**Records for processing**
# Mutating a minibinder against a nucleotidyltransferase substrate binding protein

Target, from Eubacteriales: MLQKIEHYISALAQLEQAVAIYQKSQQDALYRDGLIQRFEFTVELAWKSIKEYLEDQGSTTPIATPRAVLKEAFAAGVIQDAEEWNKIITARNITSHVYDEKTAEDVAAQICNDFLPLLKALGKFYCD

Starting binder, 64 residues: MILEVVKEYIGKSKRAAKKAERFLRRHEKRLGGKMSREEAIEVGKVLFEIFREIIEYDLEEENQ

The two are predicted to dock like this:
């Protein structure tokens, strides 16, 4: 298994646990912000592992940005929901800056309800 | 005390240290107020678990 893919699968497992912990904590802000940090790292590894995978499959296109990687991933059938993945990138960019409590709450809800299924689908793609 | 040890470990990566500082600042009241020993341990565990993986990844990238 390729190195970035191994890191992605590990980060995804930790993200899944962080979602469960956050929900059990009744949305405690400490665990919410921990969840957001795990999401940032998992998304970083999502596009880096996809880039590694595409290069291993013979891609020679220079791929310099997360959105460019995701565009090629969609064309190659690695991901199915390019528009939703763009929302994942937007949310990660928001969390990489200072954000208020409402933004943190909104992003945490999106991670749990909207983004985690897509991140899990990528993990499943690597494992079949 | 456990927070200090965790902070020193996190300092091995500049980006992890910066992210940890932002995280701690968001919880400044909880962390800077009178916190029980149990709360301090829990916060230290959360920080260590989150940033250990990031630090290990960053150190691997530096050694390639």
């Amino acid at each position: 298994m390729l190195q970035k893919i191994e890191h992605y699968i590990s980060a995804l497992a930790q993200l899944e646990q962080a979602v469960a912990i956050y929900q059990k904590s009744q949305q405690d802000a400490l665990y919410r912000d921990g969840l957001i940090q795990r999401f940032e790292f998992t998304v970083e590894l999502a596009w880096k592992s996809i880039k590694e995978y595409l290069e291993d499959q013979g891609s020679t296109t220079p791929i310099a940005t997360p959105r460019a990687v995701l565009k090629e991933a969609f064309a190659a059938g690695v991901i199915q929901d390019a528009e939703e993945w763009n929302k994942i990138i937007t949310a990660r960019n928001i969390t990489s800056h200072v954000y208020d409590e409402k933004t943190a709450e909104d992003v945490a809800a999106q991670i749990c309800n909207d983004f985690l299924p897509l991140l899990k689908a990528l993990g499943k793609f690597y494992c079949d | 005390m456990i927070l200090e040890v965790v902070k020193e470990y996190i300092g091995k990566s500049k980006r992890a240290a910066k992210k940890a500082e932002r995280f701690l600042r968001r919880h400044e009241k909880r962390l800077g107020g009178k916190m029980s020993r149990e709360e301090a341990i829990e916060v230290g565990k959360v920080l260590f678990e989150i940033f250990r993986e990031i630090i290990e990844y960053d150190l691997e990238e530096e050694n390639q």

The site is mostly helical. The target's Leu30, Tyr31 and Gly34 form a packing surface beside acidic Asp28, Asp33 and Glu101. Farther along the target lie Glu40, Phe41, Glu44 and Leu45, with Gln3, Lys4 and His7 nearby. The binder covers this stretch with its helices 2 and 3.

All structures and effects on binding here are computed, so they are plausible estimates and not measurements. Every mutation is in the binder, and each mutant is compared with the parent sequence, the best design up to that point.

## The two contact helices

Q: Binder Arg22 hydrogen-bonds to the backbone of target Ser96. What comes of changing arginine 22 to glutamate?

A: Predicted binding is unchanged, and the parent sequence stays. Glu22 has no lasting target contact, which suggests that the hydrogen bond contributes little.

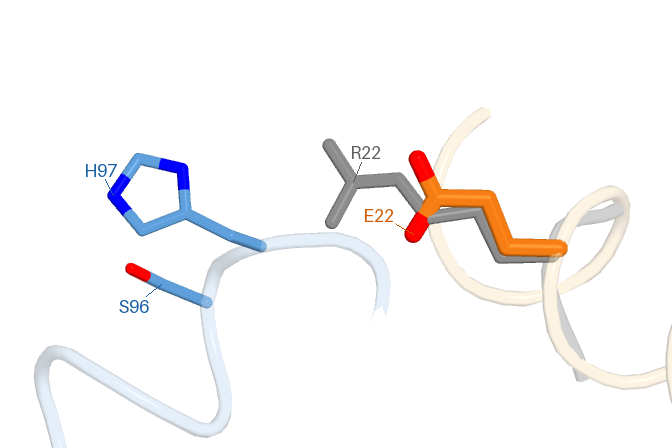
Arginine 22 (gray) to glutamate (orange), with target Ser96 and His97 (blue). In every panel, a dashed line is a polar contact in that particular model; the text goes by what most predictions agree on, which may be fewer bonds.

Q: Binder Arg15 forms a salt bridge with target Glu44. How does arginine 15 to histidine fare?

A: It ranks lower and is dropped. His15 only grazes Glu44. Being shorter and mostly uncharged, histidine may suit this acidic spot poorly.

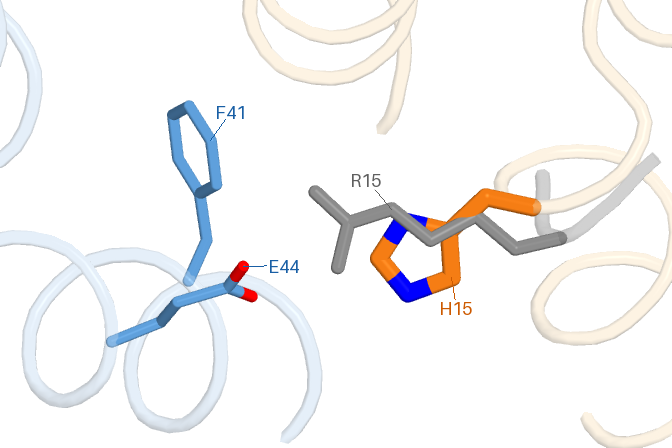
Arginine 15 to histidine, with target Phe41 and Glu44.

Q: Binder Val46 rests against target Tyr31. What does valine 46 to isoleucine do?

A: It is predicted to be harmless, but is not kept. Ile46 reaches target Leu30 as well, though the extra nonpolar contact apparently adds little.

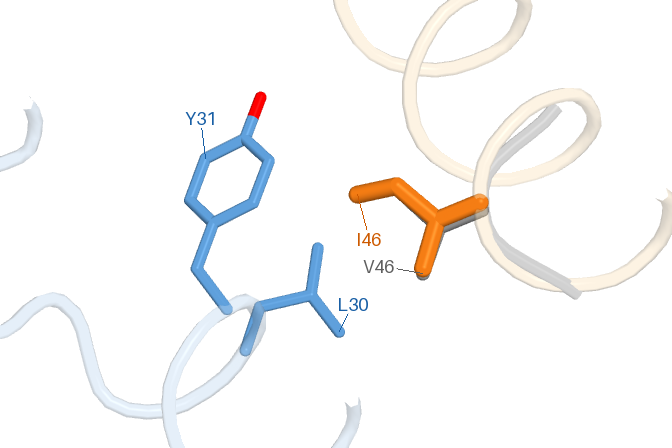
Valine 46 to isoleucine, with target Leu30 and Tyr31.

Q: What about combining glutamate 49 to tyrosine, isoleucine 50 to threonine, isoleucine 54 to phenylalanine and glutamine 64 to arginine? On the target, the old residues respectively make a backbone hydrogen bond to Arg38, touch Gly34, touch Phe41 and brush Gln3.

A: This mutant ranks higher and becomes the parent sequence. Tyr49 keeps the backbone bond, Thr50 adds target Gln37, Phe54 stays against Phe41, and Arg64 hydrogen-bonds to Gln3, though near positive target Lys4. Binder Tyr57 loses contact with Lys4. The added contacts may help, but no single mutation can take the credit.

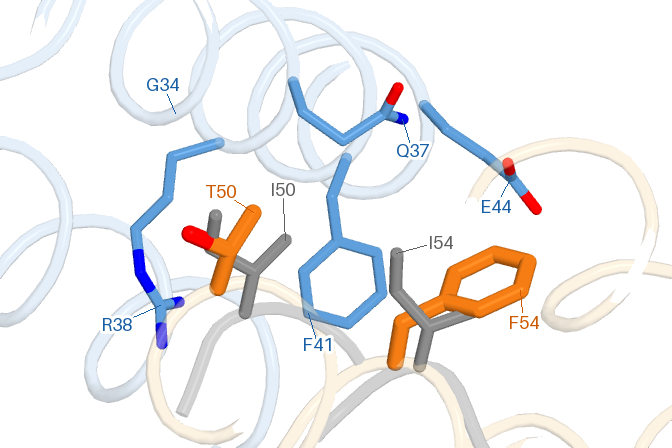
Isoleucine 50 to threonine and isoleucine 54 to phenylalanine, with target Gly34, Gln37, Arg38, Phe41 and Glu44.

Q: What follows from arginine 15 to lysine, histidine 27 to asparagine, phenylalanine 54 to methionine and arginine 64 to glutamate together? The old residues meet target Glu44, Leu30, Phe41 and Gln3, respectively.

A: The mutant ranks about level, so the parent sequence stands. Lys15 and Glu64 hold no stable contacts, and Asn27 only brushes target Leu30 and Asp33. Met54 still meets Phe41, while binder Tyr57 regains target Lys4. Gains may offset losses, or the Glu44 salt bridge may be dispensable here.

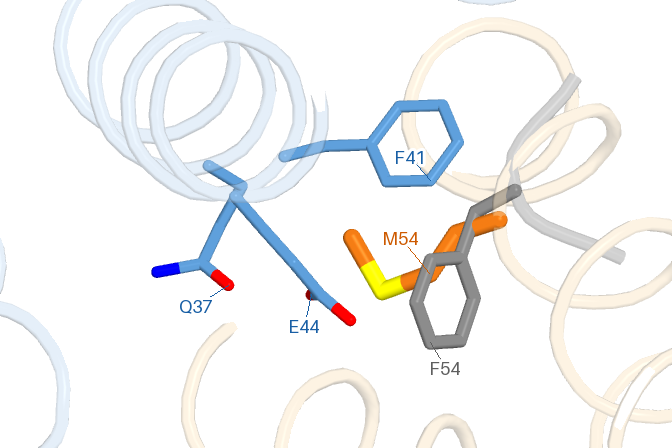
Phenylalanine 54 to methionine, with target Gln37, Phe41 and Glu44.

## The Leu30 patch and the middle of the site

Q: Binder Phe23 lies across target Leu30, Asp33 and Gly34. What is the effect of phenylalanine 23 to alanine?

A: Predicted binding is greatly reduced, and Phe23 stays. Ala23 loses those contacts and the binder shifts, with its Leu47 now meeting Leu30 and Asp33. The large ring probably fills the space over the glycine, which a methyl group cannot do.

**Task instructions**
Please set down every line of the data above precisely, dropping the images.

**Response**
# Mutating a minibinder against a nucleotidyltransferase substrate binding protein

Target, from Eubacteriales: MLQKIEHYISALAQLEQAVAIYQKSQQDALYRDGLIQRFEFTVELAWKSIKEYLEDQGSTTPIATPRAVLKEAFAAGVIQDAEEWNKIITARNITSHVYDEKTAEDVAAQICNDFLPLLKALGKFYCD

Starting binder, 64 residues: MILEVVKEYIGKSKRAAKKAERFLRRHEKRLGGKMSREEAIEVGKVLFEIFREIIEYDLEEENQ

The two are predicted to dock like this:
């Protein structure tokens, strides 16, 4: 298994646990912000592992940005929901800056309800 | 005390240290107020678990 893919699968497992912990904590802000940090790292590894995978499959296109990687991933059938993945990138960019409590709450809800299924689908793609 | 040890470990990566500082600042009241020993341990565990993986990844990238 390729190195970035191994890191992605590990980060995804930790993200899944962080979602469960956050929900059990009744949305405690400490665990919410921990969840957001795990999401940032998992998304970083999502596009880096996809880039590694595409290069291993013979891609020679220079791929310099997360959105460019995701565009090629969609064309190659690695991901199915390019528009939703763009929302994942937007949310990660928001969390990489200072954000208020409402933004943190909104992003945490999106991670749990909207983004985690897509991140899990990528993990499943690597494992079949 | 456990927070200090965790902070020193996190300092091995500049980006992890910066992210940890932002995280701690968001919880400044909880962390800077009178916190029980149990709360301090829990916060230290959360920080260590989150940033250990990031630090290990960053150190691997530096050694390639």
């Amino acid at each position: 298994m390729l190195q970035k893919i191994e890191h992605y699968i590990s980060a995804l497992a930790q993200l899944e646990q962080a979602v469960a912990i956050y929900q059990k904590s009744q949305q405690d802000a400490l665990y919410r912000d921990g969840l957001i940090q795990r999401f940032e790292f998992t998304v970083e590894l999502a596009w880096k592992s996809i880039k590694e995978y595409l290069e291993d499959q013979g891609s020679t296109t220079p791929i310099a940005t997360p959105r460019a990687v995701l565009k090629e991933a969609f064309a190659a059938g690695v991901i199915q929901d390019a528009e939703e993945w763009n929302k994942i990138i937007t949310a990660r960019n928001i969390t990489s800056h200072v954000y208020d409590e409402k933004t943190a709450e909104d992003v945490a809800a999106q991670i749990c309800n909207d983004f985690l299924p897509l991140l899990k689908a990528l993990g499943k793609f690597y494992c079949d | 005390m456990i927070l200090e040890v965790v902070k020193e470990y996190i300092g091995k990566s500049k980006r992890a240290a910066k992210k940890a500082e932002r995280f701690l600042r968001r919880h400044e009241k909880r962390l800077g107020g009178k916190m029980s020993r149990e709360e301090a341990i829990e916060v230290g565990k959360v920080l260590f678990e989150i940033f250990r993986e990031i630090i290990e990844y960053d150190l691997e990238e530096e050694n390639q």

The site is mostly helical. The target's Leu30, Tyr31 and Gly34 form a packing surface beside acidic Asp28, Asp33 and Glu101. Farther along the target lie Glu40, Phe41, Glu44 and Leu45, with Gln3, Lys4 and His7 nearby. The binder covers this stretch with its helices 2 and 3.

All structures and effects on binding here are computed, so they are plausible estimates and not measurements. Every mutation is in the binder, and each mutant is compared with the parent sequence, the best design up to that point.

## The two contact helices

Q: Binder Arg22 hydrogen-bonds to the backbone of target Ser96. What comes of changing arginine 22 to glutamate?

A: Predicted binding is unchanged, and the parent sequence stays. Glu22 has no lasting target contact, which suggests that the hydrogen bond contributes little.

Arginine 22 (gray) to glutamate (orange), with target Ser96 and His97 (blue). In every panel, a dashed line is a polar contact in that particular model; the text goes by what most predictions agree on, which may be fewer bonds.

Q: Binder Arg15 forms a salt bridge with target Glu44. How does arginine 15 to histidine fare?

A: It ranks lower and is dropped. His15 only grazes Glu44. Being shorter and mostly uncharged, histidine may suit this acidic spot poorly.

Arginine 15 to histidine, with target Phe41 and Glu44.

Q: Binder Val46 rests against target Tyr31. What does valine 46 to isoleucine do?

A: It is predicted to be harmless, but is not kept. Ile46 reaches target Leu30 as well, though the extra nonpolar contact apparently adds little.

Valine 46 to isoleucine, with target Leu30 and Tyr31.

Q: What about combining glutamate 49 to tyrosine, isoleucine 50 to threonine, isoleucine 54 to phenylalanine and glutamine 64 to arginine? On the target, the old residues respectively make a backbone hydrogen bond to Arg38, touch Gly34, touch Phe41 and brush Gln3.

A: This mutant ranks higher and becomes the parent sequence. Tyr49 keeps the backbone bond, Thr50 adds target Gln37, Phe54 stays against Phe41, and Arg64 hydrogen-bonds to Gln3, though near positive target Lys4. Binder Tyr57 loses contact with Lys4. The added contacts may help, but no single mutation can take the credit.

Isoleucine 50 to threonine and isoleucine 54 to phenylalanine, with target Gly34, Gln37, Arg38, Phe41 and Glu44.

Q: What follows from arginine 15 to lysine, histidine 27 to asparagine, phenylalanine 54 to methionine and arginine 64 to glutamate together? The old residues meet target Glu44, Leu30, Phe41 and Gln3, respectively.

A: The mutant ranks about level, so the parent sequence stands. Lys15 and Glu64 hold no stable contacts, and Asn27 only brushes target Leu30 and Asp33. Met54 still meets Phe41, while binder Tyr57 regains target Lys4. Gains may offset losses, or the Glu44 salt bridge may be dispensable here.

Phenylalanine 54 to methionine, with target Gln37, Phe41 and Glu44.

## The Leu30 patch and the middle of the site

Q: Binder Phe23 lies across target Leu30, Asp33 and Gly34. What is the effect of phenylalanine 23 to alanine?

A: Predicted binding is greatly reduced, and Phe23 stays. Ala23 loses those contacts and the binder shifts, with its Leu47 now meeting Leu30 and Asp33. The large ring probably fills the space over the glycine, which a methyl group cannot do.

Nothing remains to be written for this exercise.